### REQUIREMENT
Read through the entries below and return each line with the word "keeps".

*** Opening RECORDS FOR THE TASK ***

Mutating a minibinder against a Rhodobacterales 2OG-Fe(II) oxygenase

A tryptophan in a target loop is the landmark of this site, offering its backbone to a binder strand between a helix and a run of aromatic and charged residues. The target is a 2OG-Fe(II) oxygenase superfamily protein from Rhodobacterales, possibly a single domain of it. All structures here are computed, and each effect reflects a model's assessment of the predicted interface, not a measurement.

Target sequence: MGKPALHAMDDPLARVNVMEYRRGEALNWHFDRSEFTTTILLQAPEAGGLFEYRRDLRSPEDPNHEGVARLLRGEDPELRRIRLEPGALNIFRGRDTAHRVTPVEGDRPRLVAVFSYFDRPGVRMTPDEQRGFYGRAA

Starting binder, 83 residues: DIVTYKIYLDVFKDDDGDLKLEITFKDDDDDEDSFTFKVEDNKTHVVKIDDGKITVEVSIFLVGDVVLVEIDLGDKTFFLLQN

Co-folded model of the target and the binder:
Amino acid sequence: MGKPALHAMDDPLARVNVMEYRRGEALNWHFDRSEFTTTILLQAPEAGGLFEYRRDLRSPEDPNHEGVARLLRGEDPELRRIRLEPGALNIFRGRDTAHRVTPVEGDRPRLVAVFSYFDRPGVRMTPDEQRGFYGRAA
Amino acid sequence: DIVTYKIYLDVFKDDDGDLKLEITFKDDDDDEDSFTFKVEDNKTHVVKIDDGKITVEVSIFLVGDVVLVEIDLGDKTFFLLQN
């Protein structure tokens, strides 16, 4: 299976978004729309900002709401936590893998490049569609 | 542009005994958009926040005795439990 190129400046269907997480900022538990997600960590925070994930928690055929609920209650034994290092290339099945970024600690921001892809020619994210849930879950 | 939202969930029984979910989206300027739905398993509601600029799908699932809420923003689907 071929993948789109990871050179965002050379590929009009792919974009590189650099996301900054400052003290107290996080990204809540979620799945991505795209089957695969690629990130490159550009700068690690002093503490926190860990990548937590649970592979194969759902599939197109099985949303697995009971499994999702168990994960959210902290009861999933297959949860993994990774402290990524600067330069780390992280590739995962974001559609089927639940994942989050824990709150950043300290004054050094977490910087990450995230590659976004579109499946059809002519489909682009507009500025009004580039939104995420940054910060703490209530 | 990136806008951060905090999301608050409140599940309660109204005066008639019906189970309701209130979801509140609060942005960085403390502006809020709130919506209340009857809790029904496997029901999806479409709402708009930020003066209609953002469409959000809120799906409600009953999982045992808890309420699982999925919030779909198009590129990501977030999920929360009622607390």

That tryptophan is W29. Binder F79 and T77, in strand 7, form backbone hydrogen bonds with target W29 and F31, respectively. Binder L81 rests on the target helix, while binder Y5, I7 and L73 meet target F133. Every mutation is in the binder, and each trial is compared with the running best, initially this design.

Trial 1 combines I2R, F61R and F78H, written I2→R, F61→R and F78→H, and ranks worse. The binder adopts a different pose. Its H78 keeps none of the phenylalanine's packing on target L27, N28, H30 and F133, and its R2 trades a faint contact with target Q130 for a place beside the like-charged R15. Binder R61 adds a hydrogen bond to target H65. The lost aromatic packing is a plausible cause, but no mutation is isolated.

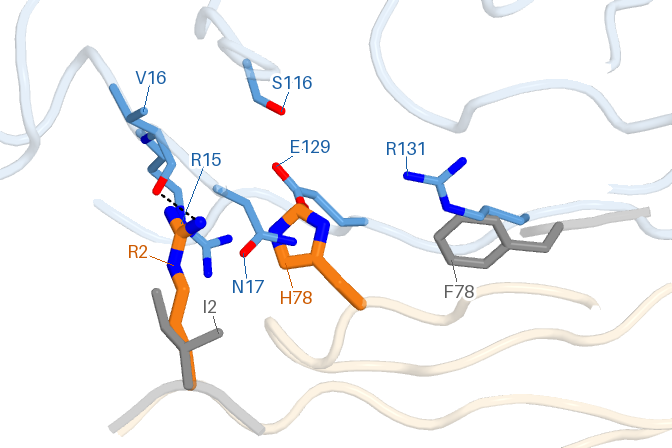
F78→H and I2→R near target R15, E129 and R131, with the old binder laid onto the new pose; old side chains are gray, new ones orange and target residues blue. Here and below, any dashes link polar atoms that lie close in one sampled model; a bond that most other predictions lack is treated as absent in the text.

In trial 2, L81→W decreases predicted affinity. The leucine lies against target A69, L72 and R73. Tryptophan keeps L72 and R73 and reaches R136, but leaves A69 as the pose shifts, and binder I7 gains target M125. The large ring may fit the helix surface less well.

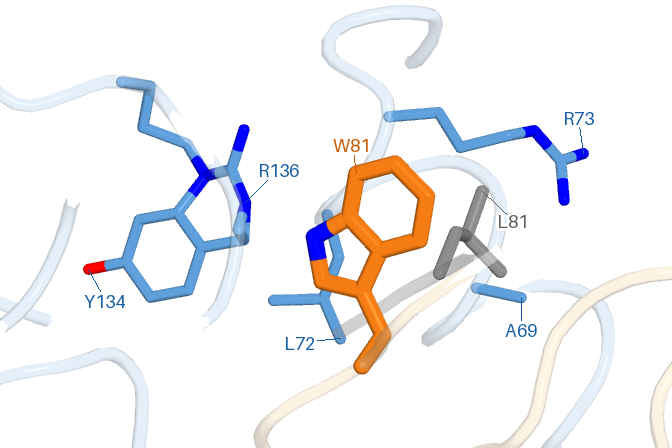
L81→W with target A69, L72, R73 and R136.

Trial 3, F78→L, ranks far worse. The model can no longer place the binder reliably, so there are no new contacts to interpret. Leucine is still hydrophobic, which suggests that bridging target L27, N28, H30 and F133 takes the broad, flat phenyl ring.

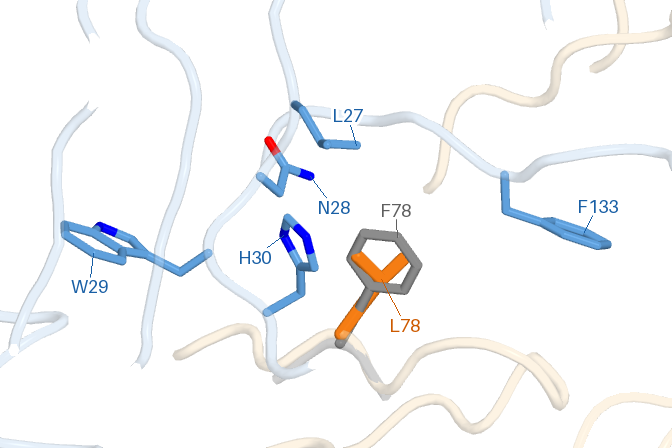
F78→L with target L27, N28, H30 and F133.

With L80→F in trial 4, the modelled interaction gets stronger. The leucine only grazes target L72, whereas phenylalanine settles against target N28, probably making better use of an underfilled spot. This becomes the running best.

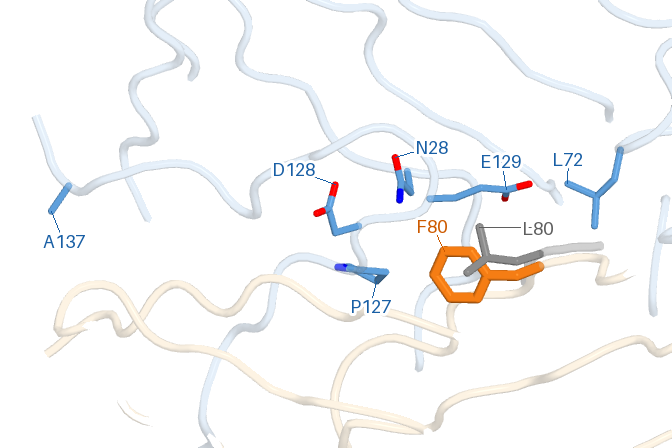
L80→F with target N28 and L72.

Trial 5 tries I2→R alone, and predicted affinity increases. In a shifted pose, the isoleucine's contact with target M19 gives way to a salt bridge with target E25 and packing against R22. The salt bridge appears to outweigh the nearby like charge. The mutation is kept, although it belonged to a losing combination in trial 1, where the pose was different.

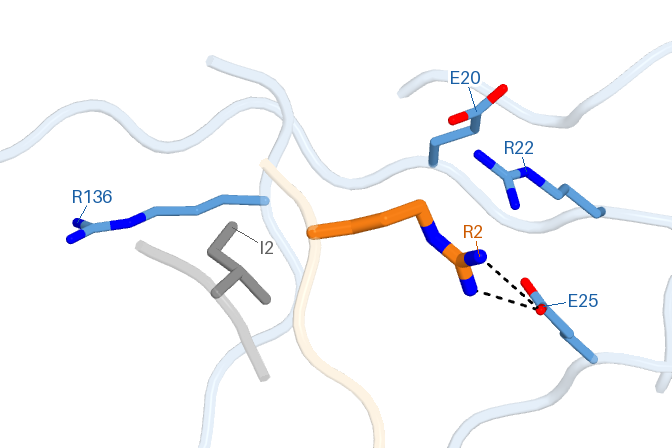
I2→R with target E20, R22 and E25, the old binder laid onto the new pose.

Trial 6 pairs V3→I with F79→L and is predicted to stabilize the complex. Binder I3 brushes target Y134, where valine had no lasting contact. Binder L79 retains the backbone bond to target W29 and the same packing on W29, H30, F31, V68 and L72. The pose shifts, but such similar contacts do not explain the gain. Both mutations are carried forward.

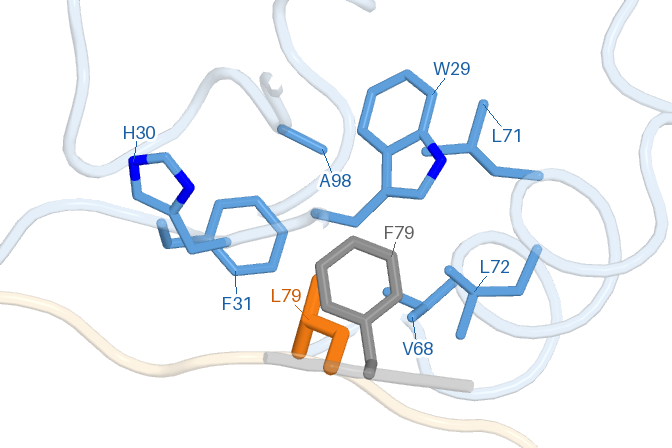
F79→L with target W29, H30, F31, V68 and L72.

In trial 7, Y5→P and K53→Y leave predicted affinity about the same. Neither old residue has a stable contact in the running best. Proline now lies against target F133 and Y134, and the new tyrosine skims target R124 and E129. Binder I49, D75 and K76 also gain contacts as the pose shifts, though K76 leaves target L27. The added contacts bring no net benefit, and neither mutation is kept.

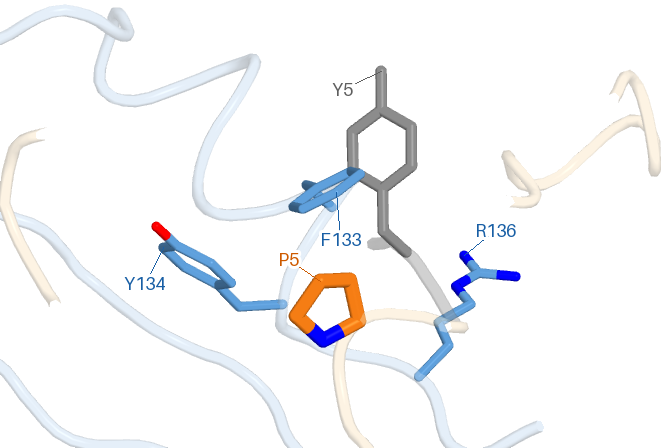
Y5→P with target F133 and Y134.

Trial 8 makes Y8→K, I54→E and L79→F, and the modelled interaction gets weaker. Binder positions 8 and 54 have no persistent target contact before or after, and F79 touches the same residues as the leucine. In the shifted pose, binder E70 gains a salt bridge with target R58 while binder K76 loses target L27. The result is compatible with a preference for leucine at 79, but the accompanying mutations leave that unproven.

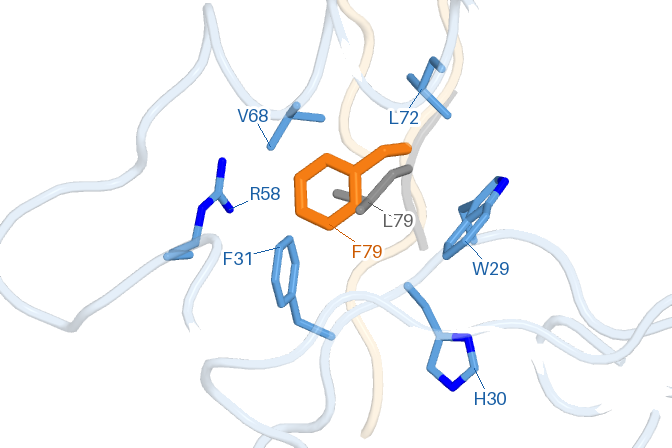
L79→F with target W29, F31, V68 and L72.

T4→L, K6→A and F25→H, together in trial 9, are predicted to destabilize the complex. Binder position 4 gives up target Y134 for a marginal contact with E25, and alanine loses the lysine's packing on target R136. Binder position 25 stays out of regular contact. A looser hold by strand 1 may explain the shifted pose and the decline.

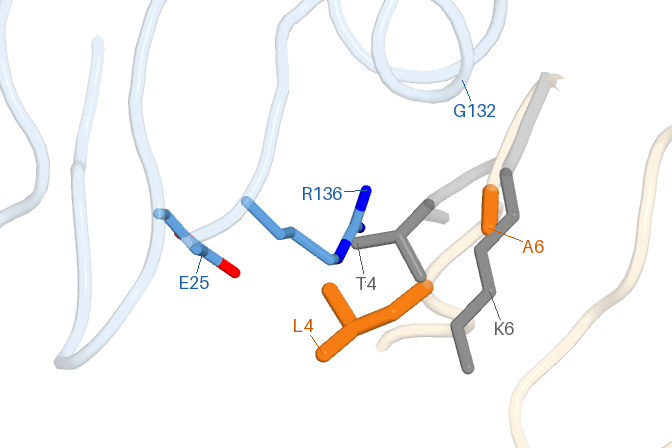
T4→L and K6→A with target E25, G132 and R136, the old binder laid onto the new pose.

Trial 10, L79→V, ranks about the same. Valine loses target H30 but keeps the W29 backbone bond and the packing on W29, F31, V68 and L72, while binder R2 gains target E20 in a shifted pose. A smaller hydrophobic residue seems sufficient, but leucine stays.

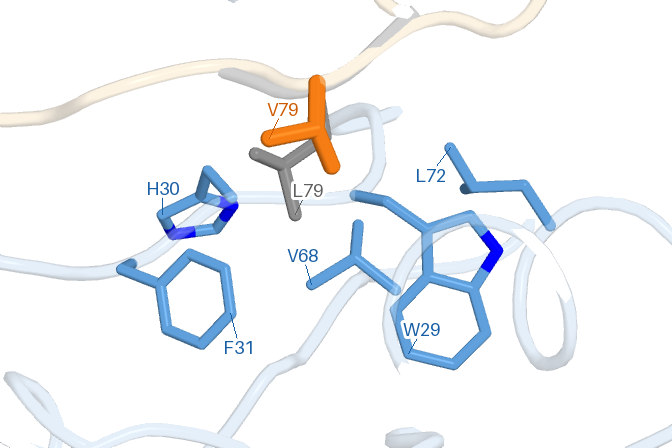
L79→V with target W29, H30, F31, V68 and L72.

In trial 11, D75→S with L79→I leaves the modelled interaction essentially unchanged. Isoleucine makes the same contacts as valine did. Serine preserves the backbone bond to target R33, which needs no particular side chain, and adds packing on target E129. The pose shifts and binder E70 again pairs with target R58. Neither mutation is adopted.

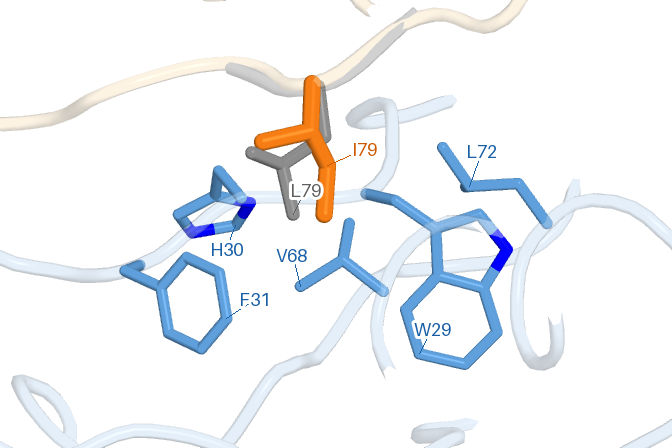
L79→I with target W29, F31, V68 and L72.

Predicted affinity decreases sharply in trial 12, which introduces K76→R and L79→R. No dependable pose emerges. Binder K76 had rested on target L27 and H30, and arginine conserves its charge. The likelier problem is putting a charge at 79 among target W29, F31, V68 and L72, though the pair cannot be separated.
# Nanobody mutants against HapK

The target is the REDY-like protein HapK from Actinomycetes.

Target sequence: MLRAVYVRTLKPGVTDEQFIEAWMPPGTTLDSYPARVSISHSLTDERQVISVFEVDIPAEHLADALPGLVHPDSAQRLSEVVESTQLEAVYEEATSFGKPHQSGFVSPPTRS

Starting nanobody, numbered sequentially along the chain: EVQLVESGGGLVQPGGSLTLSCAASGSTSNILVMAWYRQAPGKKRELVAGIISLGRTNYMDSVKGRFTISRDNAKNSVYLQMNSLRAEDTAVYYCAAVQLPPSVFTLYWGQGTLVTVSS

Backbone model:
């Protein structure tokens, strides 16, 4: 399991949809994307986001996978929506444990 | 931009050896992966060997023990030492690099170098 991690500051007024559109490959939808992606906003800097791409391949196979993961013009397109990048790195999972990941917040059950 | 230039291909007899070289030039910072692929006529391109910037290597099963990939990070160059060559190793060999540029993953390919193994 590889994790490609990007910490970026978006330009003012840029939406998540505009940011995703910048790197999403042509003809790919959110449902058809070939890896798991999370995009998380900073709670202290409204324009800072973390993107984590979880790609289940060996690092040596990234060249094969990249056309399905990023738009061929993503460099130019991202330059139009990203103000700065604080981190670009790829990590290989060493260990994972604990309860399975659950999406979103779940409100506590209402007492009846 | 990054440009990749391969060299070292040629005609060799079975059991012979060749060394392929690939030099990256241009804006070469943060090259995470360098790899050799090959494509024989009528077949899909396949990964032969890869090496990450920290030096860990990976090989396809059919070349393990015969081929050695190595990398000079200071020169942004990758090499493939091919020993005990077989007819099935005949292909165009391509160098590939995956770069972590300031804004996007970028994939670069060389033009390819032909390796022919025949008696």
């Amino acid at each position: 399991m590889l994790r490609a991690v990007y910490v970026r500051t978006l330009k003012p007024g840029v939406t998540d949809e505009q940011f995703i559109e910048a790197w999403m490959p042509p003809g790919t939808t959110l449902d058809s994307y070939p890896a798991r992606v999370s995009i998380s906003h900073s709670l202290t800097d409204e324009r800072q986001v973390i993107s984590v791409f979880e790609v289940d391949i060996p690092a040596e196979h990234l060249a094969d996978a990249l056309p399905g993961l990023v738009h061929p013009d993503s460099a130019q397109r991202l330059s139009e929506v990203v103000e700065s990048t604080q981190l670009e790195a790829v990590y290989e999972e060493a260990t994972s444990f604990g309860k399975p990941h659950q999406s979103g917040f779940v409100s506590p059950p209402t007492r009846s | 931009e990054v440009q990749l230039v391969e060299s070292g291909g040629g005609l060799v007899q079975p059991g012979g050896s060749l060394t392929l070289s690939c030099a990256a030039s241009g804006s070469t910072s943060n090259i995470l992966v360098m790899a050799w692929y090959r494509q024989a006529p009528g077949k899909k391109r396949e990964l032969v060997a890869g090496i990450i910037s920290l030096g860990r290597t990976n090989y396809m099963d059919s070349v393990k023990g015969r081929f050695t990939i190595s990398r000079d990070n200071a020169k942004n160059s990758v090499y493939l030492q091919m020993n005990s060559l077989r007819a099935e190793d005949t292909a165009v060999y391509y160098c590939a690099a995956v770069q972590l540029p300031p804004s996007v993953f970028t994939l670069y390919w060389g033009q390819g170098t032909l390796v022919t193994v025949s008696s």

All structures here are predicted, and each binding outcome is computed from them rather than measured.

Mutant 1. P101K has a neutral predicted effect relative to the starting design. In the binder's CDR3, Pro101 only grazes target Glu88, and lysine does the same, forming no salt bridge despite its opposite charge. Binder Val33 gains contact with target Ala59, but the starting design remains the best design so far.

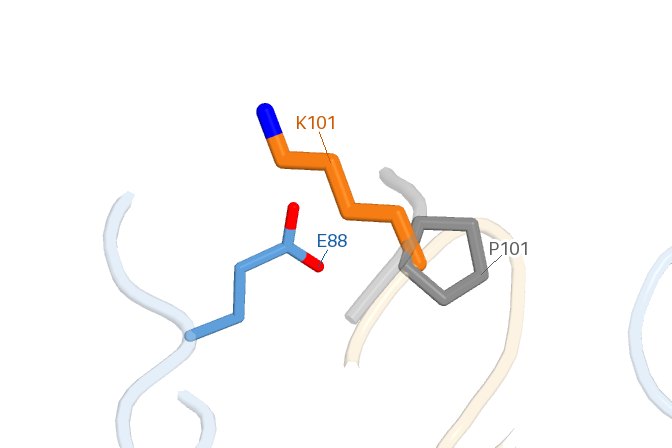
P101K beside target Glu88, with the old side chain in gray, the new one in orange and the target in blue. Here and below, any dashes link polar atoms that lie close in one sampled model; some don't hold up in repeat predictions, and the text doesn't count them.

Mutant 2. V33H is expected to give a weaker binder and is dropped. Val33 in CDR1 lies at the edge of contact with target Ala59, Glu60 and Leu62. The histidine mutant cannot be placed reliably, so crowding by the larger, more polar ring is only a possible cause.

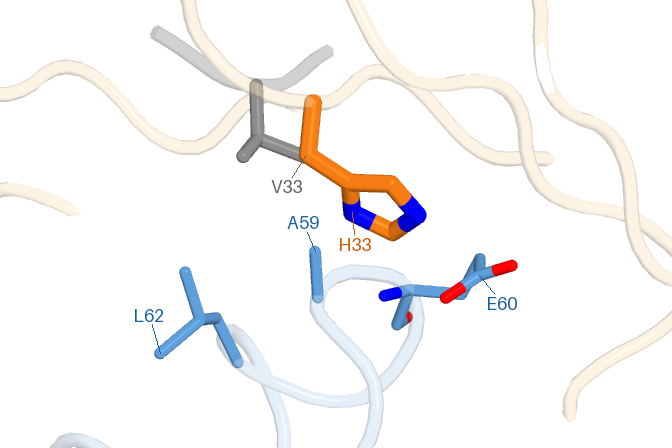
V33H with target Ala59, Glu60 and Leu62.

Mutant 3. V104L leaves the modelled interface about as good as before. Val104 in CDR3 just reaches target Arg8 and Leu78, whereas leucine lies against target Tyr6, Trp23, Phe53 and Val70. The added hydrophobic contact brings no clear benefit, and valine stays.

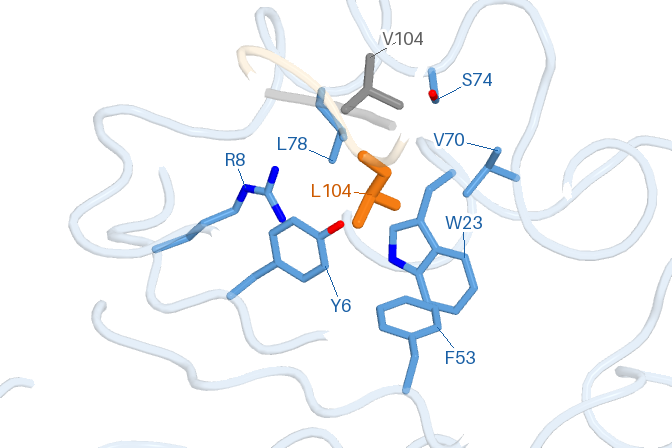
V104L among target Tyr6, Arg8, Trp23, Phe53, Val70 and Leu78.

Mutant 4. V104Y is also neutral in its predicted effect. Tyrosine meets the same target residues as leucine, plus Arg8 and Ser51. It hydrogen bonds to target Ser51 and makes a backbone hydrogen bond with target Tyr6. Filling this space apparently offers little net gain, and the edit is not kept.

*** Closing RECORDS FOR THE TASK ***

### RESULT FOR THIS EXERCISE
Trial 1 combines I2R, F61R and F78H, written I2→R, F61→R and F78→H, and ranks worse. The binder adopts a different pose. Its H78 keeps none of the phenylalanine's packing on target L27, N28, H30 and F133, and its R2 trades a faint contact with target Q130 for a place beside the like-charged R15. Binder R61 adds a hydrogen bond to target H65. The lost aromatic packing is a plausible cause, but no mutation is isolated.
In trial 2, L81→W decreases predicted affinity. The leucine lies against target A69, L72 and R73. Tryptophan keeps L72 and R73 and reaches R136, but leaves A69 as the pose shifts, and binder I7 gains target M125. The large ring may fit the helix surface less well.
Trial 10, L79→V, ranks about the same. Valine loses target H30 but keeps the W29 backbone bond and the packing on W29, F31, V68 and L72, while binder R2 gains target E20 in a shifted pose. A smaller hydrophobic residue seems sufficient, but leucine stays.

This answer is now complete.